Most current solutions (Joby, Archer, Vertical Aerospace, Supernal, Wisk) are based on the design of the classic separation of the aircraft body and the propulsion system. My activity aims to highlight the benefits that can be achieved by the aircraft having a distributed propulsion system synergic integrated with the aircraft body. With this synergic approach of the propulsion system and the configuration of the aircraft, new possibilities appear to improve the performance of the aircraft that are not otherwise possible. By introducing new variants of integrated propulsion systems, very low specific traction levels can be achieved, thus paving the way for high efficiency associated with low noise levels. I already have two examples of my proposals already published on
https://evtol.news/skynet-project-genesys-x-1
https://evtol.news/skynet-project-ueva
These VTOL vehicles tilt the entire propulsion system around the wings to produce high lift (augmentation) effects even in static conditions, using a single redundant actuator/vehicle.
I have also worked on other solutions which can be discussed with the interested entities.
All these new designs offer a number of advantages compared with the current developments:
-Reduced complexity and cost-efficient even offer a high redundancy level
-Multi-mission capability because the same aircraft can operate as VTOL, STOL or CTOL
-High efficiency in hover, and transition due to blown wings
-High efficiency in forward flight due to blown wings and propeller deactivation
-Reduced power requirement in take-off and transition
-Scalability of the design from drones to large aircraft
-Can be developed using an existent airframe and this can reduce the development costs with around 50%
Interesting concept! I would love to understand more how the tilting mechanism works. Is it essentially a tilt-wing albeit in reverse i.e. tilt-body?
Is there a video animation for this?
It can see a detailed presentation, describing each sequence of flight for Genesys X-2: https://www.linkedin.com/pulse/cost-effective-ultra-efficient-vtol-aircraft-genesys-x-2-liviu-giurca/
Also, it is presented another imaginable variant having dynamic charging, in which the aircraft retains its full freedom of flight. In principle, a dynamic charging solution allows power to be continuously supplied to the vehicle from an external source, thus enabling a significant reduction of the on-board battery size and, at the same time, reducing virtually to zero the time the vehicle needs to stop for the recharging operations and the related range anxiety.

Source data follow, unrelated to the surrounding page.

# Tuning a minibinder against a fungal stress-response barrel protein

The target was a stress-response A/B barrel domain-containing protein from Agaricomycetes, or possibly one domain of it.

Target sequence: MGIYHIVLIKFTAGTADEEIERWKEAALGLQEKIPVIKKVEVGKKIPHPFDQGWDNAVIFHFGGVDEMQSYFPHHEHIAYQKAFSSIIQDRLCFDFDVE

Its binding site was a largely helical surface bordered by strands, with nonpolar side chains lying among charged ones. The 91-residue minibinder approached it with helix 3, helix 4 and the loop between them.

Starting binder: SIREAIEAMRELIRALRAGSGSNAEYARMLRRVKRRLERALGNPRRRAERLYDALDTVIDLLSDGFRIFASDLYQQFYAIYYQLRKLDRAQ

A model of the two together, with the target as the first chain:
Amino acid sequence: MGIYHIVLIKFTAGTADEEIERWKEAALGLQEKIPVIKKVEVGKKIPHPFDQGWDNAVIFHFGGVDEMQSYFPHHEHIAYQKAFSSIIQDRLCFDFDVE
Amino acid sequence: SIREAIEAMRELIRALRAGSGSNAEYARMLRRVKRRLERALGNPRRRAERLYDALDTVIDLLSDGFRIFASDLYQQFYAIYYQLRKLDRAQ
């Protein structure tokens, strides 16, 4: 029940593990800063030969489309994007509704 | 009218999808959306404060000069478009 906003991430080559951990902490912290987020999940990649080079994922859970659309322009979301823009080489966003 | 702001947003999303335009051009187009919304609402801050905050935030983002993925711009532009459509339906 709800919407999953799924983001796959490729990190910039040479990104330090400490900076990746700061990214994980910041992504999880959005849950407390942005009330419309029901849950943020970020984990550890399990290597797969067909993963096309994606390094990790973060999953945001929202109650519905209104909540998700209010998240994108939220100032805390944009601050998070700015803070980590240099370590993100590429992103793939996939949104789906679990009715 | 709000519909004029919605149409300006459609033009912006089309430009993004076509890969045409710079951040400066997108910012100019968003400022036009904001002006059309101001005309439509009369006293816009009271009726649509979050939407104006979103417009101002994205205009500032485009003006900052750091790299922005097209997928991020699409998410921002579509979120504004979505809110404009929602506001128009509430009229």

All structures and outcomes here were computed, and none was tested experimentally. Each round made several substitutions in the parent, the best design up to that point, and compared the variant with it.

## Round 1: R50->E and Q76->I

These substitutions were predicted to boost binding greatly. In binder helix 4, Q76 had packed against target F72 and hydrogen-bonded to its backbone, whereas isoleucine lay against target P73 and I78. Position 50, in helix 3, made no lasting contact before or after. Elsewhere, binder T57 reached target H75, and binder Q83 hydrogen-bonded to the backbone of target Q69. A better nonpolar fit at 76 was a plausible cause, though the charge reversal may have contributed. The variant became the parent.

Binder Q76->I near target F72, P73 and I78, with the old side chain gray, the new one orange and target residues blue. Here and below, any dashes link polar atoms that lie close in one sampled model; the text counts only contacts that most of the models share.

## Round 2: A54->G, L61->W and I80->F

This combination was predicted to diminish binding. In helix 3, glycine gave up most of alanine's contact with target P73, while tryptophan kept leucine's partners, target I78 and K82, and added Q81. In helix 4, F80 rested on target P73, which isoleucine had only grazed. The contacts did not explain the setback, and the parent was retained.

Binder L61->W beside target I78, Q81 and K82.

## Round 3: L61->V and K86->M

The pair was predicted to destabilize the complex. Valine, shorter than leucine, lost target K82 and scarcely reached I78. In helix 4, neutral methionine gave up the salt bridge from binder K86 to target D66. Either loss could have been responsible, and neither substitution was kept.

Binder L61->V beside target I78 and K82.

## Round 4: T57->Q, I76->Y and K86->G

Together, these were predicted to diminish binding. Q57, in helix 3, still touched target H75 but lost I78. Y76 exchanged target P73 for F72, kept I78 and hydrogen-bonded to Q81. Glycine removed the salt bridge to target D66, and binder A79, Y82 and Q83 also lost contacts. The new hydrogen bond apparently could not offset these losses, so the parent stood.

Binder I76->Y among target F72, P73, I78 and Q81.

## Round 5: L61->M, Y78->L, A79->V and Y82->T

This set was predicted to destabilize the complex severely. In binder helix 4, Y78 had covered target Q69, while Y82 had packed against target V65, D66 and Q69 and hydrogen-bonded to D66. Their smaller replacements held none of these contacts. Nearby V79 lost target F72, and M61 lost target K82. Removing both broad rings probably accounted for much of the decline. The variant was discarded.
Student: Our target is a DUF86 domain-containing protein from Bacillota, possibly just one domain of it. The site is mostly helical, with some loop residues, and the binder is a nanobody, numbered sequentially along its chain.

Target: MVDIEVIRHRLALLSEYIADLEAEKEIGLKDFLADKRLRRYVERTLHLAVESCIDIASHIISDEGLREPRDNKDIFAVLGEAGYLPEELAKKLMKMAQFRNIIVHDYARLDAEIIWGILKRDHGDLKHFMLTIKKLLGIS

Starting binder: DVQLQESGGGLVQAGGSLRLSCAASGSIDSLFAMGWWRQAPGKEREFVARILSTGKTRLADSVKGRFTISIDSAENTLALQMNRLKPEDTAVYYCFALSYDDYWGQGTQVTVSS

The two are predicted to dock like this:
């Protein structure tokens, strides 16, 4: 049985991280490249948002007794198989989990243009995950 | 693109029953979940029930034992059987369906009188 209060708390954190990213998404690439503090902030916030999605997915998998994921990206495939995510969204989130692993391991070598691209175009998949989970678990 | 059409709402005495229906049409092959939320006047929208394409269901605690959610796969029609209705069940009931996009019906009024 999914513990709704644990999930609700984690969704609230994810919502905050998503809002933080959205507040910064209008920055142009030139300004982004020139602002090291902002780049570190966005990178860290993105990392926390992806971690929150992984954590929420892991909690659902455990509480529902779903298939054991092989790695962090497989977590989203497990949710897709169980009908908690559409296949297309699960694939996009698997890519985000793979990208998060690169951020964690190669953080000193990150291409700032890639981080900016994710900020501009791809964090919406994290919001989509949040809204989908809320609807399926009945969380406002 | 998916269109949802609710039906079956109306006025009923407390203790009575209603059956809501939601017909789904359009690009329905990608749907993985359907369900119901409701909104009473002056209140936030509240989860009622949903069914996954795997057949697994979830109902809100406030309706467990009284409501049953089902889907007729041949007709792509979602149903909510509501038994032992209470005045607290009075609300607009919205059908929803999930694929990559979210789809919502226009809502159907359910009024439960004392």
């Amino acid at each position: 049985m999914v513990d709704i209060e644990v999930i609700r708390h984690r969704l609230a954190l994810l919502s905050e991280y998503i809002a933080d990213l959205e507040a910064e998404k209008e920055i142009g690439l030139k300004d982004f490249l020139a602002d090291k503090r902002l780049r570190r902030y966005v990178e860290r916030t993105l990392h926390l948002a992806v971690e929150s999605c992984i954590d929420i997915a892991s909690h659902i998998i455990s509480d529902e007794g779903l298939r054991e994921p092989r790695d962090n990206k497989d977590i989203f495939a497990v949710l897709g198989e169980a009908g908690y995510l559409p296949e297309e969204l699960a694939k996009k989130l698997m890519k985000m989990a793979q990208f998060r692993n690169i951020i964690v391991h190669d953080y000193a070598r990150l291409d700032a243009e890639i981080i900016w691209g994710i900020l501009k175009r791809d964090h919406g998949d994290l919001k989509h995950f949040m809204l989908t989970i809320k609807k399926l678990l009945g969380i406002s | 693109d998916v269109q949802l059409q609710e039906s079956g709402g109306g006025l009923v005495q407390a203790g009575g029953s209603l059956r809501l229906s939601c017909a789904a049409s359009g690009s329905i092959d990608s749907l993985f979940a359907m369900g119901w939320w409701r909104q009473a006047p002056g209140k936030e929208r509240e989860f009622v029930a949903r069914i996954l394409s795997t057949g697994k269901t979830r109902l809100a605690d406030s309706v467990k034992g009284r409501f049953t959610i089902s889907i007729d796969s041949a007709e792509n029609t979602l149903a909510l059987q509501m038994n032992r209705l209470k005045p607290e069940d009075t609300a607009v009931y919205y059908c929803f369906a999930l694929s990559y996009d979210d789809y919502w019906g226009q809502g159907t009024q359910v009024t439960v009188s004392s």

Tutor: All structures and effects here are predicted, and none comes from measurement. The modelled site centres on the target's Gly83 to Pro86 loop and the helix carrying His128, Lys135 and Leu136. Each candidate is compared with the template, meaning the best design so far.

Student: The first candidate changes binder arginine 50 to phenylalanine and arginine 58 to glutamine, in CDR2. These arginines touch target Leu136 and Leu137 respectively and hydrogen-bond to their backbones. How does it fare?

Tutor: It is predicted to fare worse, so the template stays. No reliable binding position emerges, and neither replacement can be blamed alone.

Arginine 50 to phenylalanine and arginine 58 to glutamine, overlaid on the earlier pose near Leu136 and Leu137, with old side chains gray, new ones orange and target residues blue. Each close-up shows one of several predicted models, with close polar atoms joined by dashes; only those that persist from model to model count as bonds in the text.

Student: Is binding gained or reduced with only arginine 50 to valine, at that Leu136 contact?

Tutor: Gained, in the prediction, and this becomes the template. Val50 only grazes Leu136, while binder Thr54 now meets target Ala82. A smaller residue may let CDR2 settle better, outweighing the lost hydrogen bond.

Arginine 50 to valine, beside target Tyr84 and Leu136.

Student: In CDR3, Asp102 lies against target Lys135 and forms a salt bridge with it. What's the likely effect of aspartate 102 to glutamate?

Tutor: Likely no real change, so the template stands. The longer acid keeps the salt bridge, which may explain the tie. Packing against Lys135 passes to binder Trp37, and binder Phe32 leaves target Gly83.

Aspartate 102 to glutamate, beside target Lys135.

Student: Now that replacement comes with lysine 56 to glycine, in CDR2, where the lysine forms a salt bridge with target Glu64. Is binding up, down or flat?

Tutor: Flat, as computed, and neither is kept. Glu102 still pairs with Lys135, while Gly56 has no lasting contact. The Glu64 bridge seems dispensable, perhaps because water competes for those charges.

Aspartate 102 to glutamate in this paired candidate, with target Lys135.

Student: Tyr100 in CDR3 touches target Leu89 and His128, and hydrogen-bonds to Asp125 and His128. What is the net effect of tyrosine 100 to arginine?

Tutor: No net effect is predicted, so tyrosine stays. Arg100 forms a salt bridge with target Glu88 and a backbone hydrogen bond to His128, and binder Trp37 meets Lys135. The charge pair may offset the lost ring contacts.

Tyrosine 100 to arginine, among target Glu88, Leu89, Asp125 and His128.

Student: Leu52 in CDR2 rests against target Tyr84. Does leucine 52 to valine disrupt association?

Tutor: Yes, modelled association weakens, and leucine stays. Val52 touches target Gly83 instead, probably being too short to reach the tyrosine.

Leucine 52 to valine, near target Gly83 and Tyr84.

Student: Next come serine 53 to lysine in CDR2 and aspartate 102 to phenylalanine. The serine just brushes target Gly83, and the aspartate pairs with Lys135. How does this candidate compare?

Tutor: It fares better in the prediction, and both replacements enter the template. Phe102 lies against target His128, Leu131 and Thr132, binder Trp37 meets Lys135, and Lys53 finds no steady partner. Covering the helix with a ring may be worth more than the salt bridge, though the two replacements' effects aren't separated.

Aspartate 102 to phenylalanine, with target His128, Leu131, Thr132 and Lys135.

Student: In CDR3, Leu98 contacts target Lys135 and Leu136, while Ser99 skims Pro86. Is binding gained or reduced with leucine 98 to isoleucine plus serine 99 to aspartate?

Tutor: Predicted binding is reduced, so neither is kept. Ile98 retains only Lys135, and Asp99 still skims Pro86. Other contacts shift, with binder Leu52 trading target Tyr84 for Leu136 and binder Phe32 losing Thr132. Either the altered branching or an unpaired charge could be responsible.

In Joby case, the transition is made by tilting the rotors from 0° (vertical flow) to 90° (horizontal flow). I am finding it is hard to calculate the power required for this transition, taking into account also the negative induced lift on the upper surface. Maybe is easier to use CFD. The transition is very important because it consumes more power than take-off since it is creating lift (hasn't reached the minimum velocity for the lift requirement) for balancing weight and also needs to provide thrust for forward motion. So, to this highest power requirement, supplementary power is required to compensate for the negative induced lift. After me the transition is much longer than take-off (probably at least 100 s) because the horizontal component of the thrust force is very small at the beginning of the transition process.